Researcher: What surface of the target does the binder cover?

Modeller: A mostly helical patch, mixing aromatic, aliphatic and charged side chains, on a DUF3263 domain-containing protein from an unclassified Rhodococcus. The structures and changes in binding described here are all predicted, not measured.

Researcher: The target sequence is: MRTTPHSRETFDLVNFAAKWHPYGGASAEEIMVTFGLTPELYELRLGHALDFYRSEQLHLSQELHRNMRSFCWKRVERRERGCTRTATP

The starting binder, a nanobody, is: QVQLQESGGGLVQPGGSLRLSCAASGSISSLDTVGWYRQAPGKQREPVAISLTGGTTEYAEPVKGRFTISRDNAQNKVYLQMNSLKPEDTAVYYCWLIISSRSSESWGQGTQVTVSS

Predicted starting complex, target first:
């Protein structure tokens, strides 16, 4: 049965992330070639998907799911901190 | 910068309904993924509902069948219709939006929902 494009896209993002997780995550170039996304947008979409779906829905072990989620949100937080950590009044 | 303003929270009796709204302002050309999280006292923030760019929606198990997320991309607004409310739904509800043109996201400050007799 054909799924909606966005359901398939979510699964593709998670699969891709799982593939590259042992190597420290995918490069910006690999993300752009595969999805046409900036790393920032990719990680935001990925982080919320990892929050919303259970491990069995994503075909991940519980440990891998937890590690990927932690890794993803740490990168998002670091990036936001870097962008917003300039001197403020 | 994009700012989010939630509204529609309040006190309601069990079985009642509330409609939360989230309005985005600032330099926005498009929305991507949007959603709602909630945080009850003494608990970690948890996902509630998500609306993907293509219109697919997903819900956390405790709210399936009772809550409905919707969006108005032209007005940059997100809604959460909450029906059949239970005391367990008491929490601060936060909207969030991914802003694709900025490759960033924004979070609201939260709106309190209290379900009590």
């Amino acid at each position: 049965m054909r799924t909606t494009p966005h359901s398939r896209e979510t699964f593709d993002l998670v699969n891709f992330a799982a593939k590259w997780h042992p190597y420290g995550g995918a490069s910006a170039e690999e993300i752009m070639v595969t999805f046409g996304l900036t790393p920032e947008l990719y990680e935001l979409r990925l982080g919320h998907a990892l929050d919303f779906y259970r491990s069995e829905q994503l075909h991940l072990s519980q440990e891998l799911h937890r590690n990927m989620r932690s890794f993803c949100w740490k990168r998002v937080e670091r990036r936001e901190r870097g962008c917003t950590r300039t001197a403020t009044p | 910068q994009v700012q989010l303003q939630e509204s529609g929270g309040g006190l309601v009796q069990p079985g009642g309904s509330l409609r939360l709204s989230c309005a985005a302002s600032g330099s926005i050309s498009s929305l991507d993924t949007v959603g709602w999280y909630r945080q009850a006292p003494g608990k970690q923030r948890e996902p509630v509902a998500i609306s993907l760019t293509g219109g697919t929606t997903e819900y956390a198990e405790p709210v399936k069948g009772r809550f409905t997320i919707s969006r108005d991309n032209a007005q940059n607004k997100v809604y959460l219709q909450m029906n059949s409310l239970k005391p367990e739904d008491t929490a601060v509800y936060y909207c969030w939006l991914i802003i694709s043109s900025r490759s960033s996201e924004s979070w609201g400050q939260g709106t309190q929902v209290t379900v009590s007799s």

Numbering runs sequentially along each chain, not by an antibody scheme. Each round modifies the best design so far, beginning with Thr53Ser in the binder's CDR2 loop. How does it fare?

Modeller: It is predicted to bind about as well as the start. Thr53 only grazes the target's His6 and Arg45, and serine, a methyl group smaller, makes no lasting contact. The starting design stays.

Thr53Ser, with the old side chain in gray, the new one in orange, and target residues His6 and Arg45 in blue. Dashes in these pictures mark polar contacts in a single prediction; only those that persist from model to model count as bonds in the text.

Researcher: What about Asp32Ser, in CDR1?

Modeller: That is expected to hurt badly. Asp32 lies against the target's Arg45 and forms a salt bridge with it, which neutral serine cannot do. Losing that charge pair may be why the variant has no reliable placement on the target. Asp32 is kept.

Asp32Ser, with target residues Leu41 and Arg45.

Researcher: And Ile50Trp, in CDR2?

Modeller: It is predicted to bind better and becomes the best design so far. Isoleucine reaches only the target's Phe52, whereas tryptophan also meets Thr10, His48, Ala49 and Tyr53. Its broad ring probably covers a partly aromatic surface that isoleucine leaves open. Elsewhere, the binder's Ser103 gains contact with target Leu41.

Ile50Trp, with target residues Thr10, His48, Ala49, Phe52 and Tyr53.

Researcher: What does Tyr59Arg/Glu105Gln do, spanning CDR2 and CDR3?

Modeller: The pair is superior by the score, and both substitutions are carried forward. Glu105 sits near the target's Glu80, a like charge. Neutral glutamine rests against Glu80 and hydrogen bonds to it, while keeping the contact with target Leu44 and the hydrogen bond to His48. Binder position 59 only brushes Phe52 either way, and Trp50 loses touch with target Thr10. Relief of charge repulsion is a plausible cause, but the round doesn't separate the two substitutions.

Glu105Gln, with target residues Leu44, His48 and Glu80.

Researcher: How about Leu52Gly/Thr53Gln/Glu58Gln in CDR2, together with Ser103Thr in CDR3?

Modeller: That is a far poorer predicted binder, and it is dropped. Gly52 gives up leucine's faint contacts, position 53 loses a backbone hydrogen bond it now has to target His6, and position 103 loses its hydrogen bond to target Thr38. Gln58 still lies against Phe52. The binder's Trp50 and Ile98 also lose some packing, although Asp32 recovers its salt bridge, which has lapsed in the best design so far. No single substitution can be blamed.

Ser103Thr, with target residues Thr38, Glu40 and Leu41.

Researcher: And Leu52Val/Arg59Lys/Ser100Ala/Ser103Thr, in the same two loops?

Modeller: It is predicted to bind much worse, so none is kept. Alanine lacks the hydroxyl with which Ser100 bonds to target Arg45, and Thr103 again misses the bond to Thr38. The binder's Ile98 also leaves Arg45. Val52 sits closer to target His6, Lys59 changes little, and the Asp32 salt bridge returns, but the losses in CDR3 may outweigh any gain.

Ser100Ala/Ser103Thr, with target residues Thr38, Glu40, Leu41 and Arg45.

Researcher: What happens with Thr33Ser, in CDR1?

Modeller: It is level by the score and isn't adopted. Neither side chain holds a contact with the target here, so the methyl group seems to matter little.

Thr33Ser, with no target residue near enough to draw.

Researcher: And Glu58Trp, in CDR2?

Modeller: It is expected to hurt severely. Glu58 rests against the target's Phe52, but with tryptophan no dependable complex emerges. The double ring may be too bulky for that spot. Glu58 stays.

Exercise brief — Exact repetition of every entry in the data is required.

Response area —
Researcher: What surface of the target does the binder cover?

Modeller: A mostly helical patch, mixing aromatic, aliphatic and charged side chains, on a DUF3263 domain-containing protein from an unclassified Rhodococcus. The structures and changes in binding described here are all predicted, not measured.

Researcher: The target sequence is: MRTTPHSRETFDLVNFAAKWHPYGGASAEEIMVTFGLTPELYELRLGHALDFYRSEQLHLSQELHRNMRSFCWKRVERRERGCTRTATP

The starting binder, a nanobody, is: QVQLQESGGGLVQPGGSLRLSCAASGSISSLDTVGWYRQAPGKQREPVAISLTGGTTEYAEPVKGRFTISRDNAQNKVYLQMNSLKPEDTAVYYCWLIISSRSSESWGQGTQVTVSS

Predicted starting complex, target first:
């Protein structure tokens, strides 16, 4: 049965992330070639998907799911901190 | 910068309904993924509902069948219709939006929902 494009896209993002997780995550170039996304947008979409779906829905072990989620949100937080950590009044 | 303003929270009796709204302002050309999280006292923030760019929606198990997320991309607004409310739904509800043109996201400050007799 054909799924909606966005359901398939979510699964593709998670699969891709799982593939590259042992190597420290995918490069910006690999993300752009595969999805046409900036790393920032990719990680935001990925982080919320990892929050919303259970491990069995994503075909991940519980440990891998937890590690990927932690890794993803740490990168998002670091990036936001870097962008917003300039001197403020 | 994009700012989010939630509204529609309040006190309601069990079985009642509330409609939360989230309005985005600032330099926005498009929305991507949007959603709602909630945080009850003494608990970690948890996902509630998500609306993907293509219109697919997903819900956390405790709210399936009772809550409905919707969006108005032209007005940059997100809604959460909450029906059949239970005391367990008491929490601060936060909207969030991914802003694709900025490759960033924004979070609201939260709106309190209290379900009590």
């Amino acid at each position: 049965m054909r799924t909606t494009p966005h359901s398939r896209e979510t699964f593709d993002l998670v699969n891709f992330a799982a593939k590259w997780h042992p190597y420290g995550g995918a490069s910006a170039e690999e993300i752009m070639v595969t999805f046409g996304l900036t790393p920032e947008l990719y990680e935001l979409r990925l982080g919320h998907a990892l929050d919303f779906y259970r491990s069995e829905q994503l075909h991940l072990s519980q440990e891998l799911h937890r590690n990927m989620r932690s890794f993803c949100w740490k990168r998002v937080e670091r990036r936001e901190r870097g962008c917003t950590r300039t001197a403020t009044p | 910068q994009v700012q989010l303003q939630e509204s529609g929270g309040g006190l309601v009796q069990p079985g009642g309904s509330l409609r939360l709204s989230c309005a985005a302002s600032g330099s926005i050309s498009s929305l991507d993924t949007v959603g709602w999280y909630r945080q009850a006292p003494g608990k970690q923030r948890e996902p509630v509902a998500i609306s993907l760019t293509g219109g697919t929606t997903e819900y956390a198990e405790p709210v399936k069948g009772r809550f409905t997320i919707s969006r108005d991309n032209a007005q940059n607004k997100v809604y959460l219709q909450m029906n059949s409310l239970k005391p367990e739904d008491t929490a601060v509800y936060y909207c969030w939006l991914i802003i694709s043109s900025r490759s960033s996201e924004s979070w609201g400050q939260g709106t309190q929902v209290t379900v009590s007799s």

Numbering runs sequentially along each chain, not by an antibody scheme. Each round modifies the best design so far, beginning with Thr53Ser in the binder's CDR2 loop. How does it fare?

Modeller: It is predicted to bind about as well as the start. Thr53 only grazes the target's His6 and Arg45, and serine, a methyl group smaller, makes no lasting contact. The starting design stays.

Thr53Ser, with the old side chain in gray, the new one in orange, and target residues His6 and Arg45 in blue. Dashes in these pictures mark polar contacts in a single prediction; only those that persist from model to model count as bonds in the text.

Researcher: What about Asp32Ser, in CDR1?

Modeller: That is expected to hurt badly. Asp32 lies against the target's Arg45 and forms a salt bridge with it, which neutral serine cannot do. Losing that charge pair may be why the variant has no reliable placement on the target. Asp32 is kept.

Asp32Ser, with target residues Leu41 and Arg45.

Researcher: And Ile50Trp, in CDR2?

Modeller: It is predicted to bind better and becomes the best design so far. Isoleucine reaches only the target's Phe52, whereas tryptophan also meets Thr10, His48, Ala49 and Tyr53. Its broad ring probably covers a partly aromatic surface that isoleucine leaves open. Elsewhere, the binder's Ser103 gains contact with target Leu41.

Ile50Trp, with target residues Thr10, His48, Ala49, Phe52 and Tyr53.

Researcher: What does Tyr59Arg/Glu105Gln do, spanning CDR2 and CDR3?

Modeller: The pair is superior by the score, and both substitutions are carried forward. Glu105 sits near the target's Glu80, a like charge. Neutral glutamine rests against Glu80 and hydrogen bonds to it, while keeping the contact with target Leu44 and the hydrogen bond to His48. Binder position 59 only brushes Phe52 either way, and Trp50 loses touch with target Thr10. Relief of charge repulsion is a plausible cause, but the round doesn't separate the two substitutions.

Glu105Gln, with target residues Leu44, His48 and Glu80.

Researcher: How about Leu52Gly/Thr53Gln/Glu58Gln in CDR2, together with Ser103Thr in CDR3?

Modeller: That is a far poorer predicted binder, and it is dropped. Gly52 gives up leucine's faint contacts, position 53 loses a backbone hydrogen bond it now has to target His6, and position 103 loses its hydrogen bond to target Thr38. Gln58 still lies against Phe52. The binder's Trp50 and Ile98 also lose some packing, although Asp32 recovers its salt bridge, which has lapsed in the best design so far. No single substitution can be blamed.

Ser103Thr, with target residues Thr38, Glu40 and Leu41.

Researcher: And Leu52Val/Arg59Lys/Ser100Ala/Ser103Thr, in the same two loops?

Modeller: It is predicted to bind much worse, so none is kept. Alanine lacks the hydroxyl with which Ser100 bonds to target Arg45, and Thr103 again misses the bond to Thr38. The binder's Ile98 also leaves Arg45. Val52 sits closer to target His6, Lys59 changes little, and the Asp32 salt bridge returns, but the losses in CDR3 may outweigh any gain.

Ser100Ala/Ser103Thr, with target residues Thr38, Glu40, Leu41 and Arg45.

Researcher: What happens with Thr33Ser, in CDR1?

Modeller: It is level by the score and isn't adopted. Neither side chain holds a contact with the target here, so the methyl group seems to matter little.

Thr33Ser, with no target residue near enough to draw.

Researcher: And Glu58Trp, in CDR2?

Modeller: It is expected to hurt severely. Glu58 rests against the target's Phe52, but with tryptophan no dependable complex emerges. The double ring may be too bulky for that spot. Glu58 stays.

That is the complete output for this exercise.